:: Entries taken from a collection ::
--------------------

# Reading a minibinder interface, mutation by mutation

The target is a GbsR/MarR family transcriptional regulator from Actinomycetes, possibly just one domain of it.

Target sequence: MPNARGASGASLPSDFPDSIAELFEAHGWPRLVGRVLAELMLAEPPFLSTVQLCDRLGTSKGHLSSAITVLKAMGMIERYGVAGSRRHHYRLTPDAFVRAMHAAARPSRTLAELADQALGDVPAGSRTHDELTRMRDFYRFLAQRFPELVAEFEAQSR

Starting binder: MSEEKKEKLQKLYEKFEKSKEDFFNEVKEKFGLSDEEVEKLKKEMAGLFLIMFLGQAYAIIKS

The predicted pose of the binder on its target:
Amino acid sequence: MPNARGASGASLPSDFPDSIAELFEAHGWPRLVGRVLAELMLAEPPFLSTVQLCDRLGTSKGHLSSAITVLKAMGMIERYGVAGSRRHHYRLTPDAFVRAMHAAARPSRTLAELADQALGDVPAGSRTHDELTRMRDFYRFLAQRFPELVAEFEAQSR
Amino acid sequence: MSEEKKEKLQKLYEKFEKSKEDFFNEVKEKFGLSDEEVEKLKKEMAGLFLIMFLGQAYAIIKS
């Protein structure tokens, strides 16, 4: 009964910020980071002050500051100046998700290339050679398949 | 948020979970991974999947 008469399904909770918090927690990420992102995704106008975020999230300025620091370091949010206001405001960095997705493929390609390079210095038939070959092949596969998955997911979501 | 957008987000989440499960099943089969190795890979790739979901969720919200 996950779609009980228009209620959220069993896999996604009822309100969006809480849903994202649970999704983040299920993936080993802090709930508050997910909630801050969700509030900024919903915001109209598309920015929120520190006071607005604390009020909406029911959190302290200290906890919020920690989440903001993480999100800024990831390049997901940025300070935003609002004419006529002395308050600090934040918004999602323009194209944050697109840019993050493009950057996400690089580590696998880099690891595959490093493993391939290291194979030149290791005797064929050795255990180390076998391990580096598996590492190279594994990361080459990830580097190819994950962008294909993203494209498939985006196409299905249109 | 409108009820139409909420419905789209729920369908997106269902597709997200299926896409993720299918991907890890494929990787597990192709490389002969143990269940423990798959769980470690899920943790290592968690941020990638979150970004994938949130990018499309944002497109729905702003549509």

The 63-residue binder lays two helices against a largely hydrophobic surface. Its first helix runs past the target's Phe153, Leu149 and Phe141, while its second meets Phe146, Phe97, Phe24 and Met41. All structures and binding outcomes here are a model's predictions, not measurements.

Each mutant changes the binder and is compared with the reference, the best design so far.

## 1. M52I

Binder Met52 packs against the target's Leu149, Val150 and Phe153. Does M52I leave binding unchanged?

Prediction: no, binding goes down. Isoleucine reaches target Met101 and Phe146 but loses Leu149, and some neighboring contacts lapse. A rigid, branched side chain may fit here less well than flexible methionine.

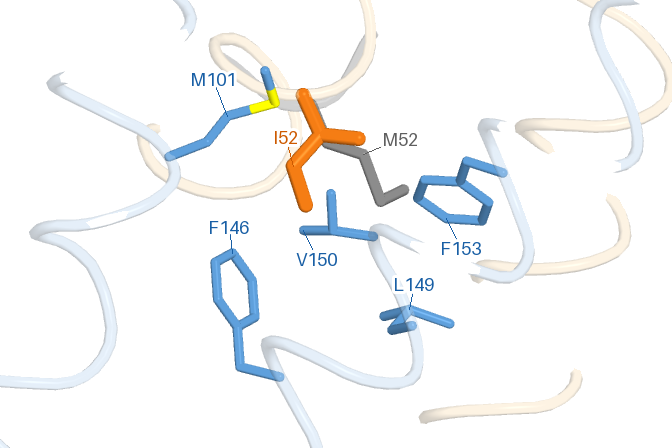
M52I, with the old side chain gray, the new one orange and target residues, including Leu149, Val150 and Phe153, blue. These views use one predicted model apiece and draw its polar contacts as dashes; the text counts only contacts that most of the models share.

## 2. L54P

--------------------

:: What you need to do ::
Where does the string "acid" occur in the data above? Copy every line that holds it.

:: Solution to the exercise ::
Amino acid sequence: MPNARGASGASLPSDFPDSIAELFEAHGWPRLVGRVLAELMLAEPPFLSTVQLCDRLGTSKGHLSSAITVLKAMGMIERYGVAGSRRHHYRLTPDAFVRAMHAAARPSRTLAELADQALGDVPAGSRTHDELTRMRDFYRFLAQRFPELVAEFEAQSR
Amino acid sequence: MSEEKKEKLQKLYEKFEKSKEDFFNEVKEKFGLSDEEVEKLKKEMAGLFLIMFLGQAYAIIKS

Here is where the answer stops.